--- Action item ---
Transcribe word for word the section of the records below that opens with the line containing "Y98V with target" and closes with the line containing "Result: Lower it substantially."; drop every picture.

[[ Data listing, beginning ]]

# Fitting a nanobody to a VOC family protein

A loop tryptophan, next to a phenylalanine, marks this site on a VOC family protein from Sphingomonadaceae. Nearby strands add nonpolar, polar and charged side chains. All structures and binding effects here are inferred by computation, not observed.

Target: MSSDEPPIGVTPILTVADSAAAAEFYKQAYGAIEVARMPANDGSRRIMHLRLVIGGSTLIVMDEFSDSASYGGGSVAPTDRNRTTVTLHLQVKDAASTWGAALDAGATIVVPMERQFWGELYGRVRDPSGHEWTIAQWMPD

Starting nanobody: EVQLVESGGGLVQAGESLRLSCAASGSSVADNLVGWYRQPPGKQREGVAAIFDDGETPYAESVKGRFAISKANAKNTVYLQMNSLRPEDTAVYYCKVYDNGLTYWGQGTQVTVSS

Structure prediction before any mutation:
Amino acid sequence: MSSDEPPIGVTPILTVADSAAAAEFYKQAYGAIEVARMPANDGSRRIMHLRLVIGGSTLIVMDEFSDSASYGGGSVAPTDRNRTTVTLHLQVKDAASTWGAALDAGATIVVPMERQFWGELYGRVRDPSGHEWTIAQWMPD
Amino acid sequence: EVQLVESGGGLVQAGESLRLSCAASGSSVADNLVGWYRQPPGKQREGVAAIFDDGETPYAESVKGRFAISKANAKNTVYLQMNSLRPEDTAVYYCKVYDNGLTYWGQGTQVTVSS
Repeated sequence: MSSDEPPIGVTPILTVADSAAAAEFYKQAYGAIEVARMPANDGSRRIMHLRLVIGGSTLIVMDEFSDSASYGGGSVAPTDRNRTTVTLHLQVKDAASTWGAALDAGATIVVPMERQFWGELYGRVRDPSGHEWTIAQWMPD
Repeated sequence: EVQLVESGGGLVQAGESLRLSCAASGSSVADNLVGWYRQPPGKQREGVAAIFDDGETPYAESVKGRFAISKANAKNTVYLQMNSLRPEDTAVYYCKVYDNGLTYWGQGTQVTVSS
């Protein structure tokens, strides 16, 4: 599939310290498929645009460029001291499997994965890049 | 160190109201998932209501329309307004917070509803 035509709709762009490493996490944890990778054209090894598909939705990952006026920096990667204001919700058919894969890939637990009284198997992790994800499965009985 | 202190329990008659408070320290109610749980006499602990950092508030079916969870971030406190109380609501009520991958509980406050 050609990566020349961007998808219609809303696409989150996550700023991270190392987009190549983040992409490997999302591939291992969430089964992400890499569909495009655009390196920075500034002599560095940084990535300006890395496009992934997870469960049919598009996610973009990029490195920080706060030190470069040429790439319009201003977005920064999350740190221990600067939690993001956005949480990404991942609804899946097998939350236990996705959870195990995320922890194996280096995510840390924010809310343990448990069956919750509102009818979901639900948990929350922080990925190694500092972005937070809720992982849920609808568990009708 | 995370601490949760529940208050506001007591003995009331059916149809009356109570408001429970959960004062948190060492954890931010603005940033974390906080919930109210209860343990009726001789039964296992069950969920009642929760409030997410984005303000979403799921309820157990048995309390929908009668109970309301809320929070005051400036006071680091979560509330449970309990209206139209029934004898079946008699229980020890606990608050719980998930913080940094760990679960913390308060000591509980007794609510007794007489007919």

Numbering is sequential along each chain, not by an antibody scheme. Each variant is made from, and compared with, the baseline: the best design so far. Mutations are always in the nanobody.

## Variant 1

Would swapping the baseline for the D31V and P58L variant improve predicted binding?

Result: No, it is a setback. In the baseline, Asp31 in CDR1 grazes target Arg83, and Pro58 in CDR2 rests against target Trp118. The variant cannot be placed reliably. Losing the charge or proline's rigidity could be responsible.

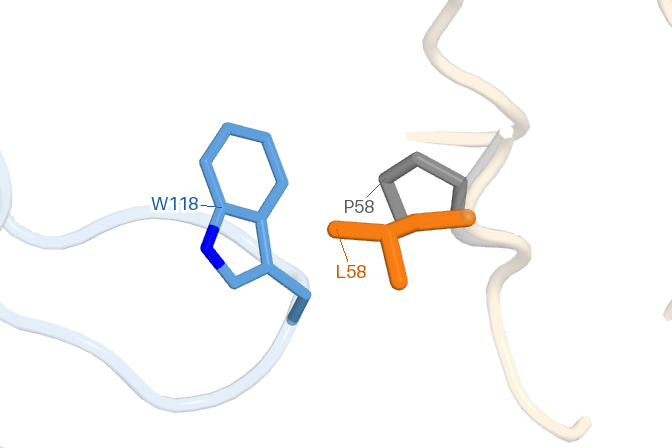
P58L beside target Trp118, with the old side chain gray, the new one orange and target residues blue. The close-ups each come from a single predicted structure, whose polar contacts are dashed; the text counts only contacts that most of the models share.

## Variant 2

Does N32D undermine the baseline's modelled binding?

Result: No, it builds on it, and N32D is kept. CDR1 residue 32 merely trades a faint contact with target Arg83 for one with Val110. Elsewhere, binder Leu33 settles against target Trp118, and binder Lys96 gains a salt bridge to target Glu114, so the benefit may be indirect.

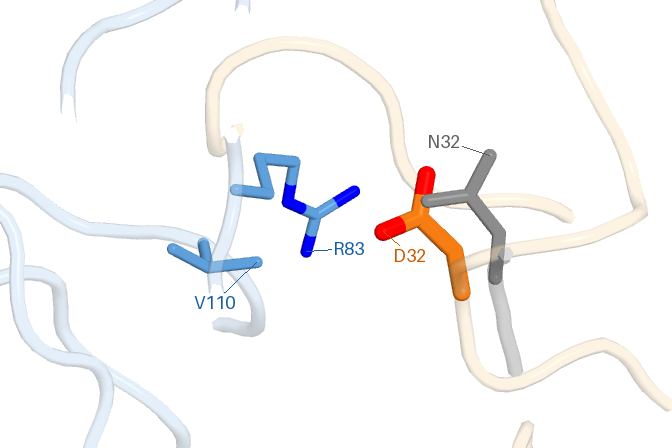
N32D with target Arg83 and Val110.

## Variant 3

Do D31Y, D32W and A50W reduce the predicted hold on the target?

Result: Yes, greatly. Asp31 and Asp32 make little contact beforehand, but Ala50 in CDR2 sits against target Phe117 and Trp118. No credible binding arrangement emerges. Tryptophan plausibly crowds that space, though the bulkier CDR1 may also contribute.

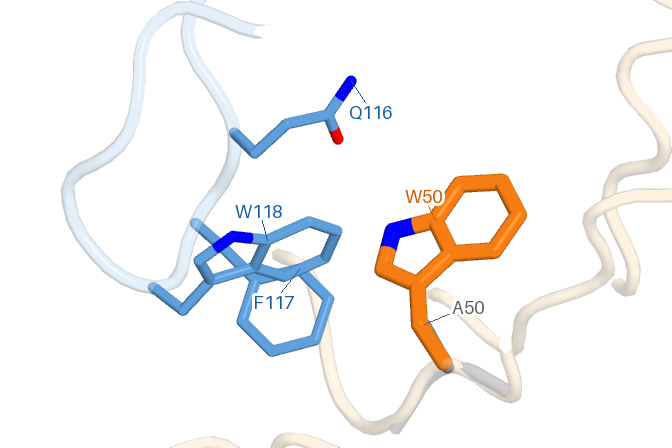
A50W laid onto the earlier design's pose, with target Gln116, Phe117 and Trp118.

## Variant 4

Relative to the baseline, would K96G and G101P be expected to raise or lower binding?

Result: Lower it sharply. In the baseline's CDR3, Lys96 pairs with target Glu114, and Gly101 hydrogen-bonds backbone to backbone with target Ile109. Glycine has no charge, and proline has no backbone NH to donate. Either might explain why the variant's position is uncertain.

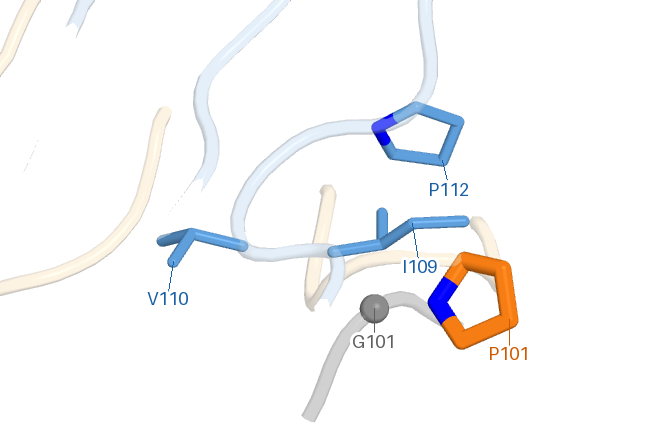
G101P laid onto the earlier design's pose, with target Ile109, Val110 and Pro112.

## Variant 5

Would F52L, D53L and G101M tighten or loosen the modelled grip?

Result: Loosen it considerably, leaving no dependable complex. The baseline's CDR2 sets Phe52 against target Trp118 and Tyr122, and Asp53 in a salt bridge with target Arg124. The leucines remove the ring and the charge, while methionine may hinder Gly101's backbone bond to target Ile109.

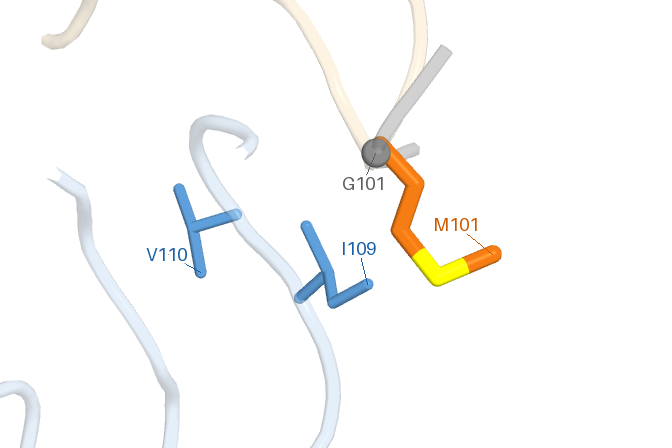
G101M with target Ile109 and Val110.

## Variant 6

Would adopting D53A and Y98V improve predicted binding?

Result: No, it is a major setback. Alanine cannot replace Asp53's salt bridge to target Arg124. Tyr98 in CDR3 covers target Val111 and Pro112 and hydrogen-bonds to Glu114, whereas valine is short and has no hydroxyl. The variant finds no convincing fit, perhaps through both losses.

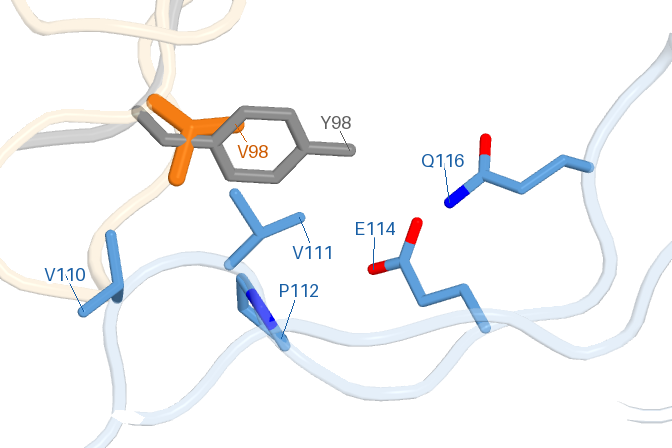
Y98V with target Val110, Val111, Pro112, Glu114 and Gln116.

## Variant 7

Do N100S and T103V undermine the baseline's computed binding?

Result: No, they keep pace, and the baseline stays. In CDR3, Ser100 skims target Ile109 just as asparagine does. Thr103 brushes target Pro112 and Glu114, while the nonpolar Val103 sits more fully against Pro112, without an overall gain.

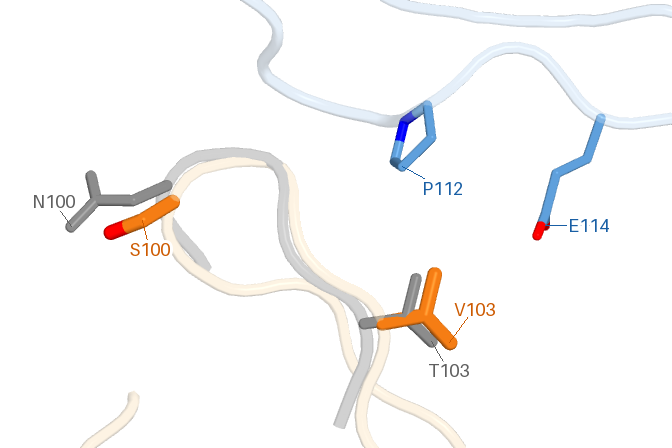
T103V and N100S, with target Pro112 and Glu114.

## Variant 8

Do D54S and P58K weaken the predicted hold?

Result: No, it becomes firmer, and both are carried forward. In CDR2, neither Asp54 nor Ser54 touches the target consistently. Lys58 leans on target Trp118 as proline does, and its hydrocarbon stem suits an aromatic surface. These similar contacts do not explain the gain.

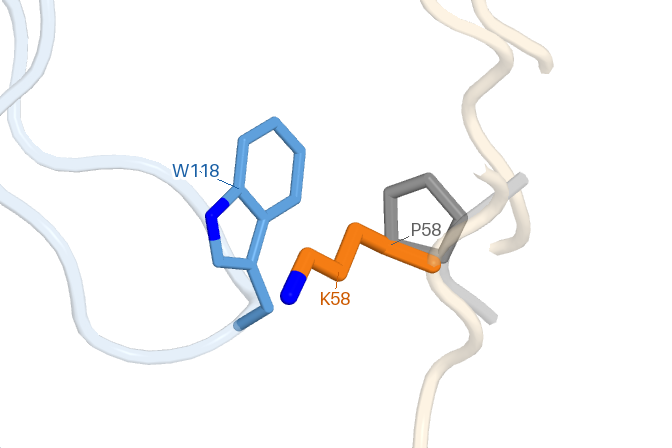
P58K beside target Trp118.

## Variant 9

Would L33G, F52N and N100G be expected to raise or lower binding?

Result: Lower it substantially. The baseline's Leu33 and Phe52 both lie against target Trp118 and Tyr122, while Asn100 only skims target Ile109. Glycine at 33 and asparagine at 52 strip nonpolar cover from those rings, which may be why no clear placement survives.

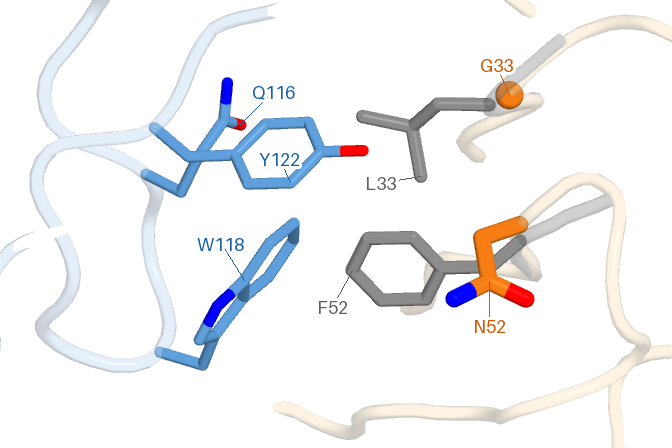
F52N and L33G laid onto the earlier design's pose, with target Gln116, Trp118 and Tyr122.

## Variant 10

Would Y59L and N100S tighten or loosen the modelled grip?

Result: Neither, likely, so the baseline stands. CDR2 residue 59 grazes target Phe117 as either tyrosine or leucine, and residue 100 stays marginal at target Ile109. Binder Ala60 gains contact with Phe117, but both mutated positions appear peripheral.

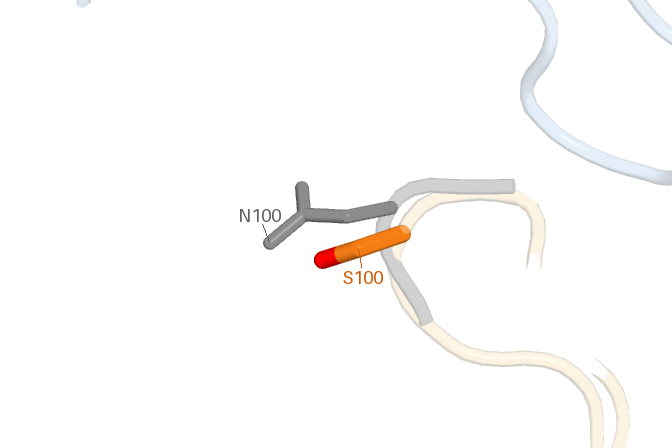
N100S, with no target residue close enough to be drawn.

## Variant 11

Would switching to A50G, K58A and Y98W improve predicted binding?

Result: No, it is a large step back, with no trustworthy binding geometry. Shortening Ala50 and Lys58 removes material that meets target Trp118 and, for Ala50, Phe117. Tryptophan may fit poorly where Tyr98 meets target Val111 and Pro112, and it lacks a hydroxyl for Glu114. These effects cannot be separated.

[[ Data listing, end ]]

--- Answer section ---
Y98V with target Val110, Val111, Pro112, Glu114 and Gln116.

## Variant 7

Do N100S and T103V undermine the baseline's computed binding?

Result: No, they keep pace, and the baseline stays. In CDR3, Ser100 skims target Ile109 just as asparagine does. Thr103 brushes target Pro112 and Glu114, while the nonpolar Val103 sits more fully against Pro112, without an overall gain.

T103V and N100S, with target Pro112 and Glu114.

## Variant 8

Do D54S and P58K weaken the predicted hold?

Result: No, it becomes firmer, and both are carried forward. In CDR2, neither Asp54 nor Ser54 touches the target consistently. Lys58 leans on target Trp118 as proline does, and its hydrocarbon stem suits an aromatic surface. These similar contacts do not explain the gain.

P58K beside target Trp118.

## Variant 9

Would L33G, F52N and N100G be expected to raise or lower binding?

Result: Lower it substantially. The baseline's Leu33 and Phe52 both lie against target Trp118 and Tyr122, while Asn100 only skims target Ile109. Glycine at 33 and asparagine at 52 strip nonpolar cover from those rings, which may be why no clear placement survives.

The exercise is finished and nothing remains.